那悲愤交加的小模样,再蹙个眉,就直逼西子捧心了。
我没谈过恋爱,只好硬着头皮安慰他:“这个……旧的不去,新的不来嘛?”
“我对她很认真的!”沈致湘哀嚎:“你知道我喜欢她多久了吗,我靠,就我俩上课传的纸条,这么厚一沓——”
我只得听他缅怀了半个小时的单恋岁月。最后,沈致湘说着说着,声音竟然有些哽咽了,一个一米八多的东北爷们,竟然哽咽了:“哎,其实我哥们——和她同专业的——都和我说了,她早就和年级里一个男的暧昧上了……”
很久之后想起这些画面,我才明白那时候的我们连忧伤都是轻飘飘的,那是世界上最快乐的忧伤。
第2章
(一)
临近熄灯的时候唐皓回宿舍了,一边走还在一边打电话:“哎,王老师,是我,小唐……嗯嗯,您看您那会儿有空吗?可以?那太好了……”
唐皓挂了电话,问我:“严行盖的是你的被子?”
我:“……”
怎么是个人都盯着严行的被子?那不就是一床被子吗?!
“啊,”我只好点头,“借他盖着,他没厚被子。”
“真行,”唐皓似笑非笑地说,“关系这么好。”
他说完,起身去洗澡了。
严行躺在床上背对着我们,大概是睡着了,没听到。我和沈致湘对视一眼,彼此都有些莫名其妙。
我的目光又落在严行身上,他太瘦了,如果不是露出了乌黑的后脑勺,简直看不出被子里裹着一个人。
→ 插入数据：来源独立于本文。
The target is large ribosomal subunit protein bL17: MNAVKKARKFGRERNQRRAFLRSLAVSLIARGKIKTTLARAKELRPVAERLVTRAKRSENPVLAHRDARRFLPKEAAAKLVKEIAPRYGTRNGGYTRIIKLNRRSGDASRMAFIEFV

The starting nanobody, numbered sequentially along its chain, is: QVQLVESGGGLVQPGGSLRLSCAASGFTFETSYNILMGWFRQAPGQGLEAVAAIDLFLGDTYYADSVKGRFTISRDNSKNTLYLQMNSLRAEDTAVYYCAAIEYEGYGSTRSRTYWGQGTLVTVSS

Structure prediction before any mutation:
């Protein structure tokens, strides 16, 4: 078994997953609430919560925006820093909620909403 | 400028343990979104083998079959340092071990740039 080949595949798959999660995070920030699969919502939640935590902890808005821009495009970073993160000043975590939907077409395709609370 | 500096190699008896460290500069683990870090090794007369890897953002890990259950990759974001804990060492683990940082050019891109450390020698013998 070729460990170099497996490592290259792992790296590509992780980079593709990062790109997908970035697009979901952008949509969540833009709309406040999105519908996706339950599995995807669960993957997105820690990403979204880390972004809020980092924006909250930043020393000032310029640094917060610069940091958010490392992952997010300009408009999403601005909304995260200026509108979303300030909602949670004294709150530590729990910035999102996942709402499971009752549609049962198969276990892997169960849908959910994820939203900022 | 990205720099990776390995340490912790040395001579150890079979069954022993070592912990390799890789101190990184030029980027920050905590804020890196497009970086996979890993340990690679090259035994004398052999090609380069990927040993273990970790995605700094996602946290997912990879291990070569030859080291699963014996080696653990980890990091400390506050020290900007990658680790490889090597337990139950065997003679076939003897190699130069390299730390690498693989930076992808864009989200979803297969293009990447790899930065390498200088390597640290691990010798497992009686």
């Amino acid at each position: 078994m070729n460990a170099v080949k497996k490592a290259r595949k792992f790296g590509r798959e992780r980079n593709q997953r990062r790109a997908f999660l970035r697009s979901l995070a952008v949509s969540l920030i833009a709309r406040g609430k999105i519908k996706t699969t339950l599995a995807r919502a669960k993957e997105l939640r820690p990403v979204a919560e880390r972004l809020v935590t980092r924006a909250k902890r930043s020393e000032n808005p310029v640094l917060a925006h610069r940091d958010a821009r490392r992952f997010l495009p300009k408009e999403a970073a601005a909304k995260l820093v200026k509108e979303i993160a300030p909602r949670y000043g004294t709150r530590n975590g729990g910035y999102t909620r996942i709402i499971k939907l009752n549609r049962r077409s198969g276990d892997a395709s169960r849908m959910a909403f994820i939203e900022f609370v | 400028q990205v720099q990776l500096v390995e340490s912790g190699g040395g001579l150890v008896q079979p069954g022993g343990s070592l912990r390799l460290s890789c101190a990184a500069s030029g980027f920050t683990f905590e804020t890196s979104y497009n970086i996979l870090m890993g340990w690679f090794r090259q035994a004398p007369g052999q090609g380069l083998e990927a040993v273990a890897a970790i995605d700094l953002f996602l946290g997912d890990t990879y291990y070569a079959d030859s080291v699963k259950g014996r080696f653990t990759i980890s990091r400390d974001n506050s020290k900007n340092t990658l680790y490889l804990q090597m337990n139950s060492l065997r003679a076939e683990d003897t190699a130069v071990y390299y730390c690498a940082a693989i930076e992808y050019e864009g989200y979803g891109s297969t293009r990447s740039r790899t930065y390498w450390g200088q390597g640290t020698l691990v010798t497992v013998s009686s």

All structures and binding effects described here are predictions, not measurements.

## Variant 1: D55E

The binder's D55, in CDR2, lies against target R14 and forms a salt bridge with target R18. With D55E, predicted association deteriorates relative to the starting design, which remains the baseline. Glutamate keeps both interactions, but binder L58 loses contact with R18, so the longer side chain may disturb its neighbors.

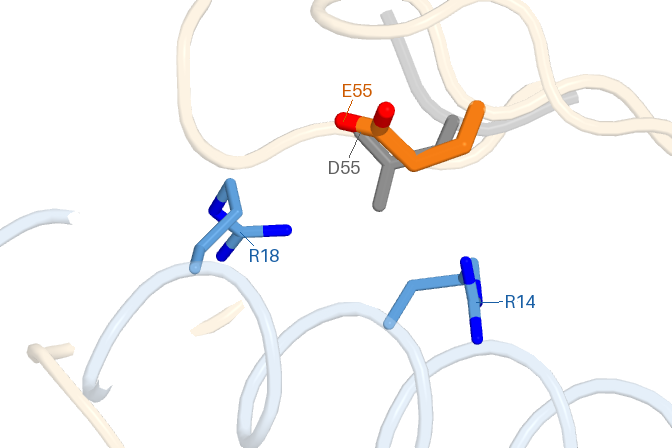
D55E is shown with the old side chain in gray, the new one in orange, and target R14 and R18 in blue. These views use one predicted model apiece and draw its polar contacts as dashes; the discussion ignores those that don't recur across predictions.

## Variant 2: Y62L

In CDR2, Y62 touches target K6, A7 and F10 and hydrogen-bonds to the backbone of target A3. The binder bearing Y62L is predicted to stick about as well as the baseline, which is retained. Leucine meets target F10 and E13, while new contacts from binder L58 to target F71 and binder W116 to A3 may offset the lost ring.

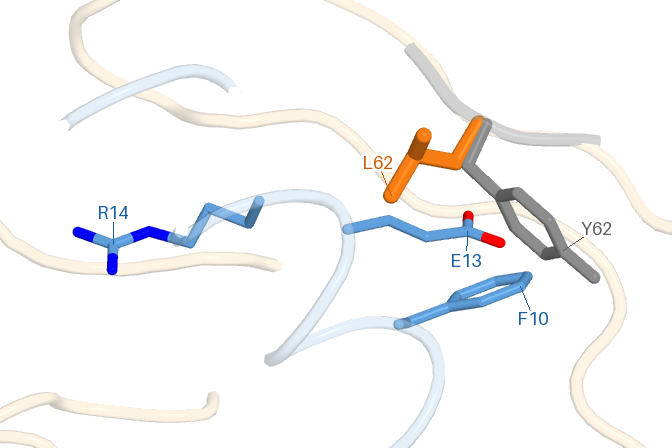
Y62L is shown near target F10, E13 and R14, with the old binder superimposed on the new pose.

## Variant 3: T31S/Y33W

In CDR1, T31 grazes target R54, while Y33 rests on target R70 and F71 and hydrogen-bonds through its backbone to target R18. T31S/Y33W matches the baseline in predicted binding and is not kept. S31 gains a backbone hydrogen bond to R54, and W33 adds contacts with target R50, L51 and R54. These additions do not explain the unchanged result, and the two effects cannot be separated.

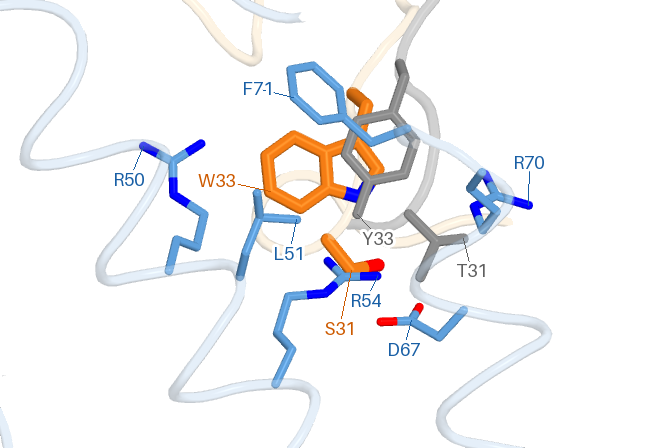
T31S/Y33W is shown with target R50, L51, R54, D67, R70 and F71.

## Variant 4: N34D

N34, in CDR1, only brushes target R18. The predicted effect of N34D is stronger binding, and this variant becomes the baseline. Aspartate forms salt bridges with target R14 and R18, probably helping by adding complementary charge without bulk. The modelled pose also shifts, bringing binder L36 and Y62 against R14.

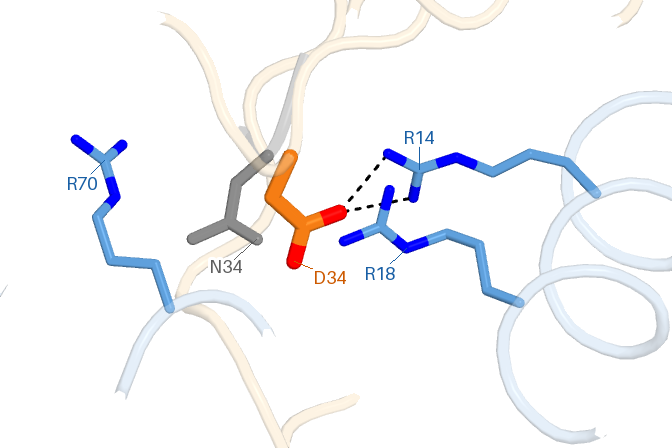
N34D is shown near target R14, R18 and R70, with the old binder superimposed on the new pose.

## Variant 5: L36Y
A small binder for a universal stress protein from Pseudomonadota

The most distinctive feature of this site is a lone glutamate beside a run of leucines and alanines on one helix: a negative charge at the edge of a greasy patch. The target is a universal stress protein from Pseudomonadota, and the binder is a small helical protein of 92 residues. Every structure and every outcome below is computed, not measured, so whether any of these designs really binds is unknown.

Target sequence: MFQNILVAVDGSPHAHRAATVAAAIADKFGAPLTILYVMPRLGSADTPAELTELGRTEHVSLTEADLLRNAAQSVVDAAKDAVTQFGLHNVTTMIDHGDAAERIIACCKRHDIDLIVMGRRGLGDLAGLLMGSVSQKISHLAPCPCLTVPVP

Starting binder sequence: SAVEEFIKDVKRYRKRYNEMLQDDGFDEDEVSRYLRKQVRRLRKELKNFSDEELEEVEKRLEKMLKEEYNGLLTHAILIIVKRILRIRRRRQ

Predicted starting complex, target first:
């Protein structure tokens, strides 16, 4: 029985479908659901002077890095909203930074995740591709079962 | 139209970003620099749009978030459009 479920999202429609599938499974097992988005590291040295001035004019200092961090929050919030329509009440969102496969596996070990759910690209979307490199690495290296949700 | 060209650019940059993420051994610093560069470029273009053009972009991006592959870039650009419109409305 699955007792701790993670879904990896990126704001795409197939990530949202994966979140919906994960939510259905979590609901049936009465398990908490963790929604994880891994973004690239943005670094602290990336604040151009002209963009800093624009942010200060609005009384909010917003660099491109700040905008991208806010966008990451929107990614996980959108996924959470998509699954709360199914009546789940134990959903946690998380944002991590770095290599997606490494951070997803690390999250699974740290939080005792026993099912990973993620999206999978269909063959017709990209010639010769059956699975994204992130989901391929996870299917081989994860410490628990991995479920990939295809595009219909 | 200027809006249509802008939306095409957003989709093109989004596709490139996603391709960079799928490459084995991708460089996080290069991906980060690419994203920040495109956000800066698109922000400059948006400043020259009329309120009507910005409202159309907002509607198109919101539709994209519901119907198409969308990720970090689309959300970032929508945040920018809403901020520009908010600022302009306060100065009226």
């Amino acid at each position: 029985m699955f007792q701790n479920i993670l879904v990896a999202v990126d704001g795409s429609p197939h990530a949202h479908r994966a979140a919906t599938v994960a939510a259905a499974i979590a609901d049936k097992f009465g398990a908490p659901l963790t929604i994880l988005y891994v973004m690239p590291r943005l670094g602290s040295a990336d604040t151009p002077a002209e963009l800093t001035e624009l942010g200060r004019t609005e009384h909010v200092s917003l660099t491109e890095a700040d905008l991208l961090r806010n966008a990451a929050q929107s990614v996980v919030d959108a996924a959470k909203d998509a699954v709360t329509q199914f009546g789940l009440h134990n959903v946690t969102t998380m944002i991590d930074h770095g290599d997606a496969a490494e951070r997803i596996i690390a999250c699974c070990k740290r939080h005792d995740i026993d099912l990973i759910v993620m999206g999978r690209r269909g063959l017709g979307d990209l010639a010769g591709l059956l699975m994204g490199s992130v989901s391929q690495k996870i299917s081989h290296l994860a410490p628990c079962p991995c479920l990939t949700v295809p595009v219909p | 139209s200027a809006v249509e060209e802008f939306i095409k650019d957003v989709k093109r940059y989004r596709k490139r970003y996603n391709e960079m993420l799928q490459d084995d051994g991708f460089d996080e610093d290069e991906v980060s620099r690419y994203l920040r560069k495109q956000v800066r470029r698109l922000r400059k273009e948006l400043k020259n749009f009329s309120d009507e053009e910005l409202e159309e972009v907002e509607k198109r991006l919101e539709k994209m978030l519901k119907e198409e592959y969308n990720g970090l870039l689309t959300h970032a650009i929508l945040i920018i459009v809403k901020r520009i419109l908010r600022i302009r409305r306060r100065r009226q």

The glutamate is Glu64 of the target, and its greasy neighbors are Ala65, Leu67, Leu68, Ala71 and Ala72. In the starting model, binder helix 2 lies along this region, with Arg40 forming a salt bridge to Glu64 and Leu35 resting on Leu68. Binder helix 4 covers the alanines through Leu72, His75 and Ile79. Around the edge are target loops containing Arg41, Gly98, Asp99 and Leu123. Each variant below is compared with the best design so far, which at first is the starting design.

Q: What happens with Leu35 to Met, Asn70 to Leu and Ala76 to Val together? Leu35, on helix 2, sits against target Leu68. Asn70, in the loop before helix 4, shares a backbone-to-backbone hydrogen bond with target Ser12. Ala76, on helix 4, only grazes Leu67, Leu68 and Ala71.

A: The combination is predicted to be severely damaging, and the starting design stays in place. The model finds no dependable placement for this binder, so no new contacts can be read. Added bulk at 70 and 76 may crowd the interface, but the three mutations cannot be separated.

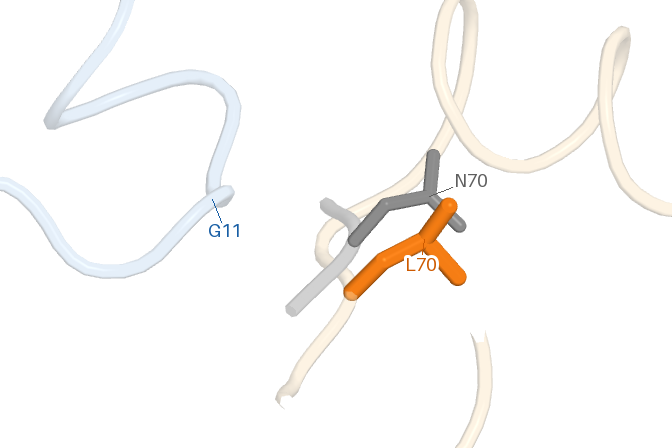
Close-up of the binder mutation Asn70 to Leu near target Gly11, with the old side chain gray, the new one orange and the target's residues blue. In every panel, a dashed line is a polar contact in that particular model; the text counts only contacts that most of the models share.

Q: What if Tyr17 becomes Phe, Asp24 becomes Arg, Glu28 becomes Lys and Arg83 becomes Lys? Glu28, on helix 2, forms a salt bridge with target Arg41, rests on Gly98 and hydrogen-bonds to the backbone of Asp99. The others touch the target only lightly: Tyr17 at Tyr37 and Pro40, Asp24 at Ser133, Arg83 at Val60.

我又想起今天中午他捧着红烧肉狼吞虎咽的样子,这家伙难道都不准时吃饭的吗?
周一的早上总是兵荒马乱,早上八点的课,我和沈致湘一睁眼,七点四十了。
“我操完了,”沈致湘飞速往身上套衣服,叫道,“完了完了今天肯定没座位了!”
周一早上第一节 课是高等数学,老师是个小老头,坚持不用PPT,板书写得密密麻麻,坐在靠后的位置根本看不清。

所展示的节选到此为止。